IoT = Internet of Things. It’s just a quick and easy way to bundle all of the devices that are on the Internet. For example, refrigerators, smart TVs, Amazon Fire Dticks, Apple TVs, washer and dryers that connect to the Internet, the list goes on and on. Almost everything these days connects to the Internet. Because of that, there is a need to keep this in mind to as part of your security and privacy strategy. If a vulnerable refrigerator connects to your network, that could mean a bad actor is able to steal information on your computer. Pretty crazy, but it can come to that. 

 

Out Of Date Software

 

Outdated software is a bad actors favorite thing. Your company computer is probably updated by your company because they understand the risk of not updating. But if you don’t update your personal device (whether a computer, tablet, phone, IoT device, etc), then bad actors have a way in. It probably isn’t shocking that studies show upwards of 40% of adults don’t update their computers or mobile devices. We promise, updating is worth the little time it takes.

 

Targeting Children Online

 

Unfortunately, there are two types of groups targeting your children online, both marketers and hackers.
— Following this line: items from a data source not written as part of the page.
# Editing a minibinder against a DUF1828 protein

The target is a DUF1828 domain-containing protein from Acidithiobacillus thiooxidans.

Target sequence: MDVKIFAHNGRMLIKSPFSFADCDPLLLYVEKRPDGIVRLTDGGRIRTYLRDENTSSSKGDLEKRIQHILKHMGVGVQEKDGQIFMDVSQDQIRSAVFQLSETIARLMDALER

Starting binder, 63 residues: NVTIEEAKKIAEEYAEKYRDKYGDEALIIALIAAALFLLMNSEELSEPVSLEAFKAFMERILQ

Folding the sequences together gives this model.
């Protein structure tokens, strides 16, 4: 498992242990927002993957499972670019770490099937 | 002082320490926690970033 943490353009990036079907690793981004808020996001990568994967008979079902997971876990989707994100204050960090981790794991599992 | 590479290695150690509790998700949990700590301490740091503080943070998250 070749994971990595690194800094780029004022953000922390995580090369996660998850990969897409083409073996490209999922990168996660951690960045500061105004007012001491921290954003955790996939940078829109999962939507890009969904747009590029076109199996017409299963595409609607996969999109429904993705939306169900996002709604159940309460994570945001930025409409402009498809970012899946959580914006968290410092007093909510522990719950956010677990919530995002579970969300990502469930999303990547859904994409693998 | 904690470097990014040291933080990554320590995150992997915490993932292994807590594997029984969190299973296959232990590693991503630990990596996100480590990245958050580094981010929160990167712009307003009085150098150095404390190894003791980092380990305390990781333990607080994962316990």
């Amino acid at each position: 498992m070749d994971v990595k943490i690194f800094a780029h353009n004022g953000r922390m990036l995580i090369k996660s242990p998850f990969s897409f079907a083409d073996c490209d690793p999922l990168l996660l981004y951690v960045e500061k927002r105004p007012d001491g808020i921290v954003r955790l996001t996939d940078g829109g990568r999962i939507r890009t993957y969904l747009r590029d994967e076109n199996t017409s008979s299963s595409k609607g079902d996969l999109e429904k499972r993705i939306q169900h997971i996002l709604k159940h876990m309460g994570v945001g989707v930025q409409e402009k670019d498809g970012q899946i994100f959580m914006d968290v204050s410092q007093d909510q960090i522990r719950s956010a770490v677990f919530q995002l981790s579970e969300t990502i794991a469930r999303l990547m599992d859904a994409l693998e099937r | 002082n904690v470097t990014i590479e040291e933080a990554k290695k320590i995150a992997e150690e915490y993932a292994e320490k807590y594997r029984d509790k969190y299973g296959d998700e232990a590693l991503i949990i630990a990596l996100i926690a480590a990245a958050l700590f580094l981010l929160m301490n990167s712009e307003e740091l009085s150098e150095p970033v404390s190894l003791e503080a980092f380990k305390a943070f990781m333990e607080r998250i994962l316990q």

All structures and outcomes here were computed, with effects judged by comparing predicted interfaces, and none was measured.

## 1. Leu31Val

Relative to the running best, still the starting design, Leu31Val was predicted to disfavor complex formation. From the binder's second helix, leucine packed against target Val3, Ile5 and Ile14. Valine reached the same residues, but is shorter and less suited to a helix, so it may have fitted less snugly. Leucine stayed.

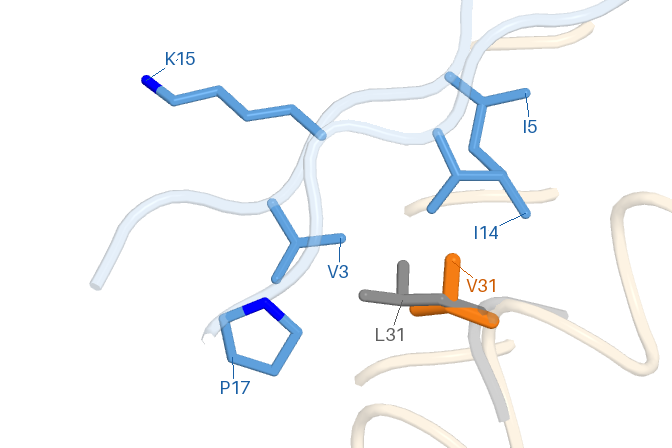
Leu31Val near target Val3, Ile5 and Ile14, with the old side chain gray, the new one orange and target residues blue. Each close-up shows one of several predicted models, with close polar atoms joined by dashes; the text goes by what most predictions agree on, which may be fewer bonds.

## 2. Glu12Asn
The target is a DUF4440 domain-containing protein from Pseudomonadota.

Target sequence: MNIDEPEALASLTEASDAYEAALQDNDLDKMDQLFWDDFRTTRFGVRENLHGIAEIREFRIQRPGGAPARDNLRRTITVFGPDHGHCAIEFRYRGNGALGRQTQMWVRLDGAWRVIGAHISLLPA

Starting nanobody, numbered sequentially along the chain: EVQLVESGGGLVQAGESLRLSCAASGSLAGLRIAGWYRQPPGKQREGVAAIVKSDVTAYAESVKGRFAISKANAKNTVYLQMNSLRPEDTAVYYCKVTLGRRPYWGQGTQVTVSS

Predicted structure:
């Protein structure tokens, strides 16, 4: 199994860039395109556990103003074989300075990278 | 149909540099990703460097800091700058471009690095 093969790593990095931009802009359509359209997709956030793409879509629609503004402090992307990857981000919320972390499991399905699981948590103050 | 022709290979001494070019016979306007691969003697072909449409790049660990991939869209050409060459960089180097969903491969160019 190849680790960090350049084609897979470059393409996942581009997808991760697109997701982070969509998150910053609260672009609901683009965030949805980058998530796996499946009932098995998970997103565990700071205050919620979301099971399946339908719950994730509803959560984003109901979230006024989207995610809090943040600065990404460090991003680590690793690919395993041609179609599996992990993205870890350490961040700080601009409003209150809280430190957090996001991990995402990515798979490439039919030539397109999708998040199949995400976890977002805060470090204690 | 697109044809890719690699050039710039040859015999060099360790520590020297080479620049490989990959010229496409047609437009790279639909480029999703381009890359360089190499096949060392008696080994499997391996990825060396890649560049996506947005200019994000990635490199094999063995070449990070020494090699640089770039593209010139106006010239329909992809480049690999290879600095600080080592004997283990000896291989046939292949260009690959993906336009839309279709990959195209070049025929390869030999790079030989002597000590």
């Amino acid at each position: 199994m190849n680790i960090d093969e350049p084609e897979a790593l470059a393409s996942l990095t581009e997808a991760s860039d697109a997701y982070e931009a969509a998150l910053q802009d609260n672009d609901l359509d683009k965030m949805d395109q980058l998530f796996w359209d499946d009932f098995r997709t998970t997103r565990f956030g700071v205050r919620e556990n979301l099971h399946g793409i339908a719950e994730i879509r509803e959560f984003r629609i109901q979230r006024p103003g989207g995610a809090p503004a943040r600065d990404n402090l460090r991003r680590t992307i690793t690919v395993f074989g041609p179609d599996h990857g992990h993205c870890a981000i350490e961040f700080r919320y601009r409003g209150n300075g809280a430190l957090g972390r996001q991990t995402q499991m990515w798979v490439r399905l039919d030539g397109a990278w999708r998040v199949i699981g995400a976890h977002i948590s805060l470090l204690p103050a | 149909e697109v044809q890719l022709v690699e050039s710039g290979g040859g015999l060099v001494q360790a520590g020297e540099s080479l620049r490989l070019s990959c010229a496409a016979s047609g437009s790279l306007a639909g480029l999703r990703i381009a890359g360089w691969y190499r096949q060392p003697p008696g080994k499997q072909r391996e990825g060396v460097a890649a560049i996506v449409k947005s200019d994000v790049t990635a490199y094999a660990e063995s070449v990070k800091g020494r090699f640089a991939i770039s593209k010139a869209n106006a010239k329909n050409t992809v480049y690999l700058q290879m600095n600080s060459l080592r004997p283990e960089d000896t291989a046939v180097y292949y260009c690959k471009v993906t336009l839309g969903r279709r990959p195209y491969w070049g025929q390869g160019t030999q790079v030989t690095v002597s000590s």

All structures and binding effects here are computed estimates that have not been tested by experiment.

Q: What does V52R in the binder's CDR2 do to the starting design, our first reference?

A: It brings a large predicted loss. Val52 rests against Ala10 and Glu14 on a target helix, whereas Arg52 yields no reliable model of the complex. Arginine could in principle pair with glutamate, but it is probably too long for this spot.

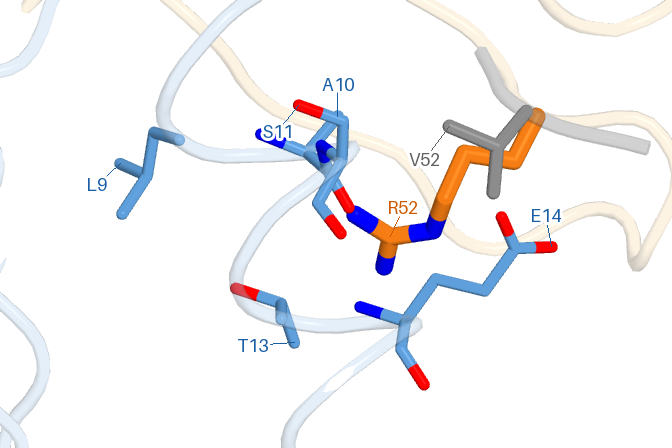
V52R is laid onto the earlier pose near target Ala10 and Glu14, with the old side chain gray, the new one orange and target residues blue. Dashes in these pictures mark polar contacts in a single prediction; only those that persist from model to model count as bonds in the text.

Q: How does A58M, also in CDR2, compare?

We’ll focus on hackers for this post.

 

  1. Personal Information Posted Online
  2. Fake Gaming Apps
  3. Social Media Apps
  4. Photos Parents Post Online
  5. In-Game and Online Chat
 

You probably won’t even know if your child’s identity is stolen until they get try to apply for credit either with a loan for college or their first credit card. Freeze your child’s credit. It’s the best prevention they can have until they get a little older. Don’t let your children install software on their devices. Require them to go through you to install so you can validate it isn’t malicious or predatory. Our recommendation would be to avoid social media but we know that isn’t always possible. Be their friends and checkin to ensure nothing bad in going on with their social life online. Lastly, be careful with in-game or online chat. The Internet has done some great things for our ability to communicate, but be advised that there are people in these chats you don’t want your children talking to.,

 

Physical Device Theft

 

You can probably imagine that if you leave an expensive device where it’s easy for someone to steal, someone bad might just take you up on that. The best thing you can do do is keep your device in a safe place, like your home. Obviously with laptops, travel, phones, tablets, you have a need to bring your device with you. No problem, it’s encouraged if you need to. Make sure your device is encrypted and you have a strong password or passcode set. There are also things you can do to track your device online. If it comes online and it’s stolen, you’ll know exactly where it is. Some devices come from the manufacturer encrypted by default while others do not. Be sure to check with customer support and ask these questions. They can tell you about encryption by default or even how to enable it. It’s easier than you think.

 

Using Insecure Website

 

There are tools to help you with this. URL Filtering is what the security industry calls the solutions to help you from browsing to bad or insecure websites. Maintaining a “List of Bad Websites” on your own would be extremely difficult to maintain. Having a tool will just pop a warning and let you know if the site is malicious. A lot of them let you set up URL filtering policies not only for your device, but also for your children’s devices. If you don’t want them going to gambling sites, for example, you would be able to restrict that. Here are some recommendations for avoiding browsing to insecure or risky websites.

 

  1. Use a web filter.
  2. Don’t guess the address of a website.
  3. Check the URL for issues.
  4. Don’t open questionable links.
  5. If it looks sketchy, it is.
  6. Run your Internet searches with care.
  7. Do something for URL filtering.